Entries taken from a collection

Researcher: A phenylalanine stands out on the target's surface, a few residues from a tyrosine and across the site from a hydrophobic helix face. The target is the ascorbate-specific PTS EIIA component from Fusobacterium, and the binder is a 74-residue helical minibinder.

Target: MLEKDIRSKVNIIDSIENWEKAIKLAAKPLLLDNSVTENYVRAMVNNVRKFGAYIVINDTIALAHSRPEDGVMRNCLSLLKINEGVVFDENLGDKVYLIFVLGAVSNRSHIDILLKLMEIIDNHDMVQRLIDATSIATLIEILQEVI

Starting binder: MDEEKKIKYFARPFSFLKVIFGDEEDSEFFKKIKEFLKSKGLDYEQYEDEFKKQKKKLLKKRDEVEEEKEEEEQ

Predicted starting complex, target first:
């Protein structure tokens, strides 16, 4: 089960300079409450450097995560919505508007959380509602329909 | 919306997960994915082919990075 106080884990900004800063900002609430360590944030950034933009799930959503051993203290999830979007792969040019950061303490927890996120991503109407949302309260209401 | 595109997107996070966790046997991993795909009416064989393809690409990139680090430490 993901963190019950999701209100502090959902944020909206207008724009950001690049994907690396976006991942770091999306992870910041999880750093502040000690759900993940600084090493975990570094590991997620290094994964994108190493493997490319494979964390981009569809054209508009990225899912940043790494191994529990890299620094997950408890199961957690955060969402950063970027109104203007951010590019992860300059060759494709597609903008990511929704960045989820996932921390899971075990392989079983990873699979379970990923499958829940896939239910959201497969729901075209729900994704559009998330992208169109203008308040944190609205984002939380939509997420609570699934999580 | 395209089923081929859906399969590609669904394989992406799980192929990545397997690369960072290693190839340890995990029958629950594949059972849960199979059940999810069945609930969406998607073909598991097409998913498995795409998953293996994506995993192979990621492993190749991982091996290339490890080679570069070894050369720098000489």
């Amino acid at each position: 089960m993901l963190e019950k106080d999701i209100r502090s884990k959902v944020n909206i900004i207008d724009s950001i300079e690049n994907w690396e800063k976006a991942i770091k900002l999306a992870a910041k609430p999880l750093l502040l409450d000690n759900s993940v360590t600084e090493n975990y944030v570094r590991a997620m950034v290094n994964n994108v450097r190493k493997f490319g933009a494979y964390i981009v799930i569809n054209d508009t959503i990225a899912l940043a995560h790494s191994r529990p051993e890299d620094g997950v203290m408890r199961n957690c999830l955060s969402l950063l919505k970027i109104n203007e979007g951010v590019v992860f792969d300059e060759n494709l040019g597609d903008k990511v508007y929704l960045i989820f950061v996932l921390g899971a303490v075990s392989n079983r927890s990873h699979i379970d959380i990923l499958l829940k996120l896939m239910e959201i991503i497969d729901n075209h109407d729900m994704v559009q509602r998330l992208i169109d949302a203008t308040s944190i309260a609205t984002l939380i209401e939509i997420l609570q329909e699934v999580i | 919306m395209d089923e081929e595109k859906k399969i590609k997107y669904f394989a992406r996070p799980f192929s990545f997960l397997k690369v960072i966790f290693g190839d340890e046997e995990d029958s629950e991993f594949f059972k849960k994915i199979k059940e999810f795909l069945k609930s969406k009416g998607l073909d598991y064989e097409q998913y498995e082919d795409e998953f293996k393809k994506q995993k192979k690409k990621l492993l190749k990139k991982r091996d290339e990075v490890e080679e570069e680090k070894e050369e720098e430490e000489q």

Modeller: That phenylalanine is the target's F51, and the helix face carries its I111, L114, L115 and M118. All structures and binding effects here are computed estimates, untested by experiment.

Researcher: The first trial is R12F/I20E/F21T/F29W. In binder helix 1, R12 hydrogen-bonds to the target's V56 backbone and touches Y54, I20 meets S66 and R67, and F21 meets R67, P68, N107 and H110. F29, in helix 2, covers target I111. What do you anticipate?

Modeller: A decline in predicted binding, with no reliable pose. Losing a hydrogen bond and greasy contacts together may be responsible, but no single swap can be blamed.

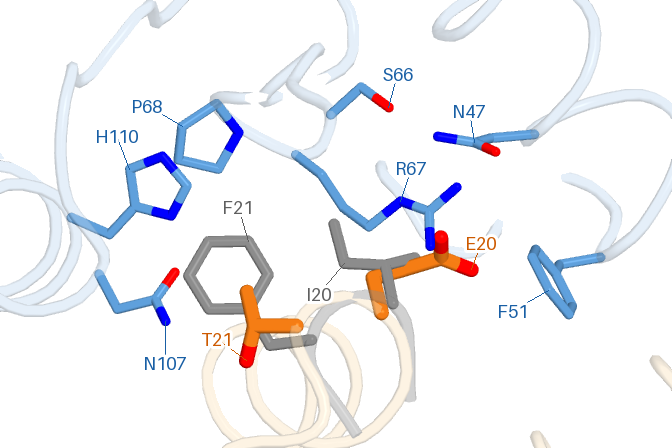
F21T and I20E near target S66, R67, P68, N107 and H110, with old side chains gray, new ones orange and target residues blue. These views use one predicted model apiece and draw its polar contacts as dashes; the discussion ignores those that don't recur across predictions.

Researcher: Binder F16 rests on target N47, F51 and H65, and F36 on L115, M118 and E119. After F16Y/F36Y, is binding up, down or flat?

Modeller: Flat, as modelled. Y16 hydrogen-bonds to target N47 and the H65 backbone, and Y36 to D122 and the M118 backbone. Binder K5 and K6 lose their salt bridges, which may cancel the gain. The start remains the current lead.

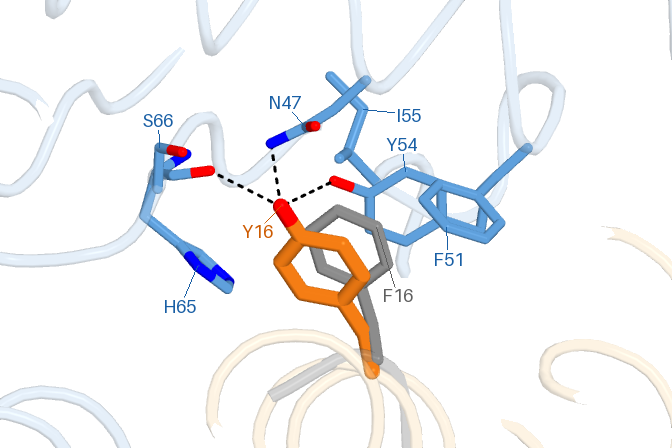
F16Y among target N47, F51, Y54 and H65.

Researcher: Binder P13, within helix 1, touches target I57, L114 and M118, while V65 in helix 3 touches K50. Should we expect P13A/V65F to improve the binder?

● **WORK REQUEST**: Starting with the first line of the entries, transcribe every line up to and including the one with "Predicted starting complex, target".

● **SOLUTION TO THIS PROBLEM**:
Researcher: A phenylalanine stands out on the target's surface, a few residues from a tyrosine and across the site from a hydrophobic helix face. The target is the ascorbate-specific PTS EIIA component from Fusobacterium, and the binder is a 74-residue helical minibinder.

Target: MLEKDIRSKVNIIDSIENWEKAIKLAAKPLLLDNSVTENYVRAMVNNVRKFGAYIVINDTIALAHSRPEDGVMRNCLSLLKINEGVVFDENLGDKVYLIFVLGAVSNRSHIDILLKLMEIIDNHDMVQRLIDATSIATLIEILQEVI

Starting binder: MDEEKKIKYFARPFSFLKVIFGDEEDSEFFKKIKEFLKSKGLDYEQYEDEFKKQKKKLLKKRDEVEEEKEEEEQ

Predicted starting complex, target first:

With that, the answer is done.